OP, is is also ok to decide that, actually, you cannot get past what he did and that his actions have killed your relationship

he cheated while you had breast cancer ?

that is the lowest of the low

I wouldn't want someone like that in my life, and it's ok if you don't either

Don't hang onto something that is dead, nor hoodwink yourself you have to do it for your kids

You do not

50shadesofmeh · 02/08/2013 18:34

My husband cheated on me march 2010 this post triggered me a little actually , we stayed together as we had too much to throw away. Such a hard thing to do but I'm glad we did, things aren't the same but we are very happy again.
Sometimes on bad days it literally takes my breath away, but its getting less and less and 3 years down the line I barely think of it.
H gave me 100% transparency and tried to hard so that helped I guess.

Justconfused · 02/08/2013 18:46

Thanks for everyoneʻs input. I actually started to feel a bit better about a month ago but this week I have gone back massively - not sure why. Keep having flashbacks and feel insane at times ! I hate being like this and feel that I am quite a bitch to be around now. I put myself first always - after years of not doing this in the family. I feel that enough is enough and I will not be treated like the bottom of the heap.

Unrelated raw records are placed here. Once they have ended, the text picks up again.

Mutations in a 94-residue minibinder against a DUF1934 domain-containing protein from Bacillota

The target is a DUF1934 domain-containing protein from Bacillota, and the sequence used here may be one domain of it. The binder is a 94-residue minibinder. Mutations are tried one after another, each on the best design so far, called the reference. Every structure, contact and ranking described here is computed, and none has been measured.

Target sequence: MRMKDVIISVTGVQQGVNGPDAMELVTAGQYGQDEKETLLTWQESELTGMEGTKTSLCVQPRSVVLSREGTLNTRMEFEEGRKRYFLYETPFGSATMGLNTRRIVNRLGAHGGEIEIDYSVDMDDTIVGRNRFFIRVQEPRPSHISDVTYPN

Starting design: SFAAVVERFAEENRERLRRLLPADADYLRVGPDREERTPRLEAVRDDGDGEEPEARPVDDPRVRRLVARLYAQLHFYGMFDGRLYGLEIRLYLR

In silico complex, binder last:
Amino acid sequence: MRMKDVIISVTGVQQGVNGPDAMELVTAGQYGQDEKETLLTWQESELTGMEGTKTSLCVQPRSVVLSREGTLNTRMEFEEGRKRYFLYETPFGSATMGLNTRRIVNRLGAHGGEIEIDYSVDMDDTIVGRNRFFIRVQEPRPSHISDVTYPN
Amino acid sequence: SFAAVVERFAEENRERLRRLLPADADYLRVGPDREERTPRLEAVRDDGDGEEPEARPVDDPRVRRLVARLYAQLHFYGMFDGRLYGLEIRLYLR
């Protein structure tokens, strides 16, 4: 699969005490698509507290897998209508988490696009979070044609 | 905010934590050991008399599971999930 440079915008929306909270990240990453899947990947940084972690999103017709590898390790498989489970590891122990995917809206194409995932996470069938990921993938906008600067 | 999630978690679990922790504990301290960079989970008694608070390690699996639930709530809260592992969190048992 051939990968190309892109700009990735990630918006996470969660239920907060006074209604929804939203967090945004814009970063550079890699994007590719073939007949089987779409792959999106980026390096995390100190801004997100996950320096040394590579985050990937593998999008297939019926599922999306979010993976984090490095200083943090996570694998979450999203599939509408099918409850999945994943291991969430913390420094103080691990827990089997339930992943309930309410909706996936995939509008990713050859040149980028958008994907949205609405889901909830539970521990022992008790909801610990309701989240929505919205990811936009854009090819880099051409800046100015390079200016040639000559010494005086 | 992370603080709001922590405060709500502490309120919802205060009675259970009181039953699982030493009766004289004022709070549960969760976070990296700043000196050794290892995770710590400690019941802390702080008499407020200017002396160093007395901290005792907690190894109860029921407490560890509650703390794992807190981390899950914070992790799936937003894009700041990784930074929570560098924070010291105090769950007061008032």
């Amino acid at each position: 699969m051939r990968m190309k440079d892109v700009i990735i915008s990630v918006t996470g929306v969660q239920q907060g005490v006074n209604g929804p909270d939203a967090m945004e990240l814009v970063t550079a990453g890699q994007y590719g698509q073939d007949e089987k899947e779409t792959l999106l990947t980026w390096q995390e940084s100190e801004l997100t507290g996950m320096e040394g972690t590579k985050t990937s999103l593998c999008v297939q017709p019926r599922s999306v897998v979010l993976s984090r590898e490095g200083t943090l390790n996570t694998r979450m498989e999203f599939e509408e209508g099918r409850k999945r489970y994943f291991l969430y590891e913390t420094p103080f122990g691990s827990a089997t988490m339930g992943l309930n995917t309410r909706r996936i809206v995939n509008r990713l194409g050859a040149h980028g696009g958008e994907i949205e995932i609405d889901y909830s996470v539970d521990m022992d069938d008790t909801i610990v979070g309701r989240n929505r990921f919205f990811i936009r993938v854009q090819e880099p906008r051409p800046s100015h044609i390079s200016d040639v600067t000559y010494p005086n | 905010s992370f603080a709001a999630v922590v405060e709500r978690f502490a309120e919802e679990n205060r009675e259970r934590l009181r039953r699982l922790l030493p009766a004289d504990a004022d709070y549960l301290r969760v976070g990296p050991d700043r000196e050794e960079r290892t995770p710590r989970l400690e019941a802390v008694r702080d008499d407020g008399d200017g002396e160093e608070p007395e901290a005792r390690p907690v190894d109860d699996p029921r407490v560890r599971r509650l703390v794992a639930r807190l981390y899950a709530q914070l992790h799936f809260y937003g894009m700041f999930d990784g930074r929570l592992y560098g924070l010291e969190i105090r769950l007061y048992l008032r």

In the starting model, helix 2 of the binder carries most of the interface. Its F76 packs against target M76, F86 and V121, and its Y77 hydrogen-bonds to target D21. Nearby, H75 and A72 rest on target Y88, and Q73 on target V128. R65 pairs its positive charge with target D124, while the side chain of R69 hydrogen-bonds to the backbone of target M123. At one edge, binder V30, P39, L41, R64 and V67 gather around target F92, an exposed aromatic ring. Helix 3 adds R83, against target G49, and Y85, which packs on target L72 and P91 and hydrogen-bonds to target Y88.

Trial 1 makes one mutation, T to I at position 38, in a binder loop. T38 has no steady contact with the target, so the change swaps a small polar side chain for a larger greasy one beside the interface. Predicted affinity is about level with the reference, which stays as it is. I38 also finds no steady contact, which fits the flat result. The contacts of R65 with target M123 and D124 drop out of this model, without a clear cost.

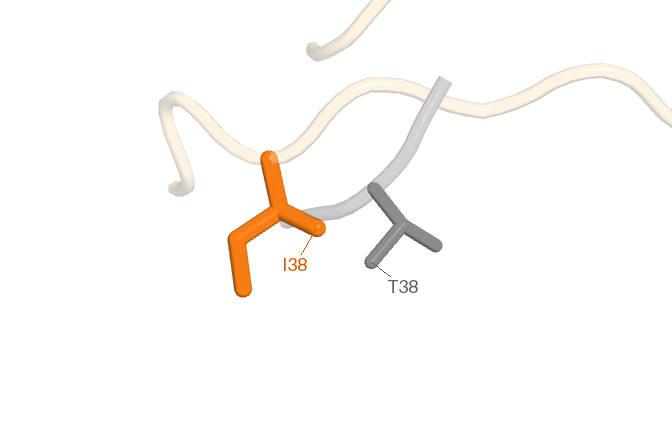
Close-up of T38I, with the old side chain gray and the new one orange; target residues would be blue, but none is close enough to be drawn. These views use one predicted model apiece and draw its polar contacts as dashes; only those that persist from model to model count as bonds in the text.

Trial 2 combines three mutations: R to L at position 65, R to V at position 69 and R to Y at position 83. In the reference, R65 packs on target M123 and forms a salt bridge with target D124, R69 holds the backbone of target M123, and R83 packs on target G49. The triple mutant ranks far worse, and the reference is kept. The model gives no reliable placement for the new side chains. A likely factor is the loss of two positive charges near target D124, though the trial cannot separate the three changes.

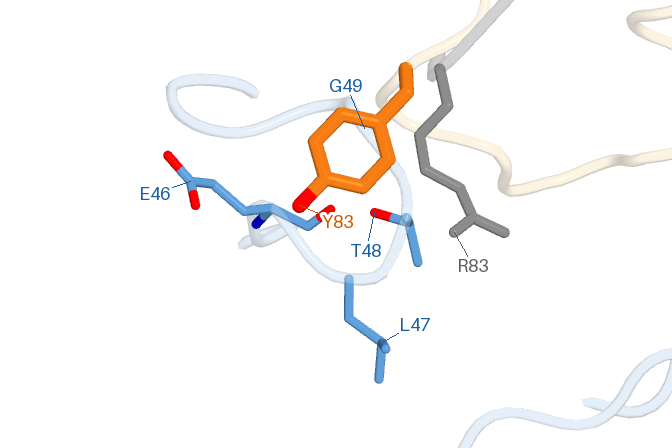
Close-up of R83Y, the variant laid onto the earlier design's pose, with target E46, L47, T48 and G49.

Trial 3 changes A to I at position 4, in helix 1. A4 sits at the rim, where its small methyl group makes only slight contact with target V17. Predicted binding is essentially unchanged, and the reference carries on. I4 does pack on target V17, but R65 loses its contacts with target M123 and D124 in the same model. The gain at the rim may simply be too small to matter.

I cannot believe he did this when I was unwell and what he has put our children through

OP posts:
kinkyfuckery · 02/08/2013 18:50

It may be something you never 'get over'. My (ex) husband cheated on me. I tried and tried to 'get over' it, then spent a period of time accepting that I hadn't and wasn't actually totally prepared to give the relationship enough (he certainly wasn't either!) and finally ended it 3 years later.

If you wish you'd asked him to leave - even temporarily - at the time and wonder if you should still ask that of him now, ask it! You need to do this however you feel you need to - not work to anyone else's timetable.

Good luck.

Wellwobbly · 02/08/2013 19:29

the action he takes to reassure, reaffirm and make our lives better than helped me - THIS.

Unfortuanately it hasn't happened in my M, and the horribleness of the affair and his actions afterwards (defensive, withholding) opened my eyes basically to how selfish and uncaring he has always been and how little my needs have been listened to.

But the posts are so reassuring that I am not the only person who found it devastatingly traumatic. I tried for four years, and now I just want to be at peace.

Justconfused · 02/08/2013 20:03

Yes i feel that need for peace too - am sick of reliving it all and wondering why he did it etc. The sad realisation that someone I loved and trusted could treat me like that

OP posts:
Boosterseat · 02/08/2013 23:24

I'm sorry he is a twunt Wobbly and yours too OP.

It's shit finding out that the person you love isn't who you thought they were. It's a far worse reality figuring that one out that than the actual specifics of what happened, and knowing you don't have the truth makes it even bloody worse.

Wellwobbly · 03/08/2013 11:59

This is why I am addicted to MN. Therapists cost £££ and are trained to listen, and who could I talk to in RL like this?!

But here? People understand what has been lost. It is such a relief. The only other option is that I am crazy, far too sensitive or I make too much of a fuss.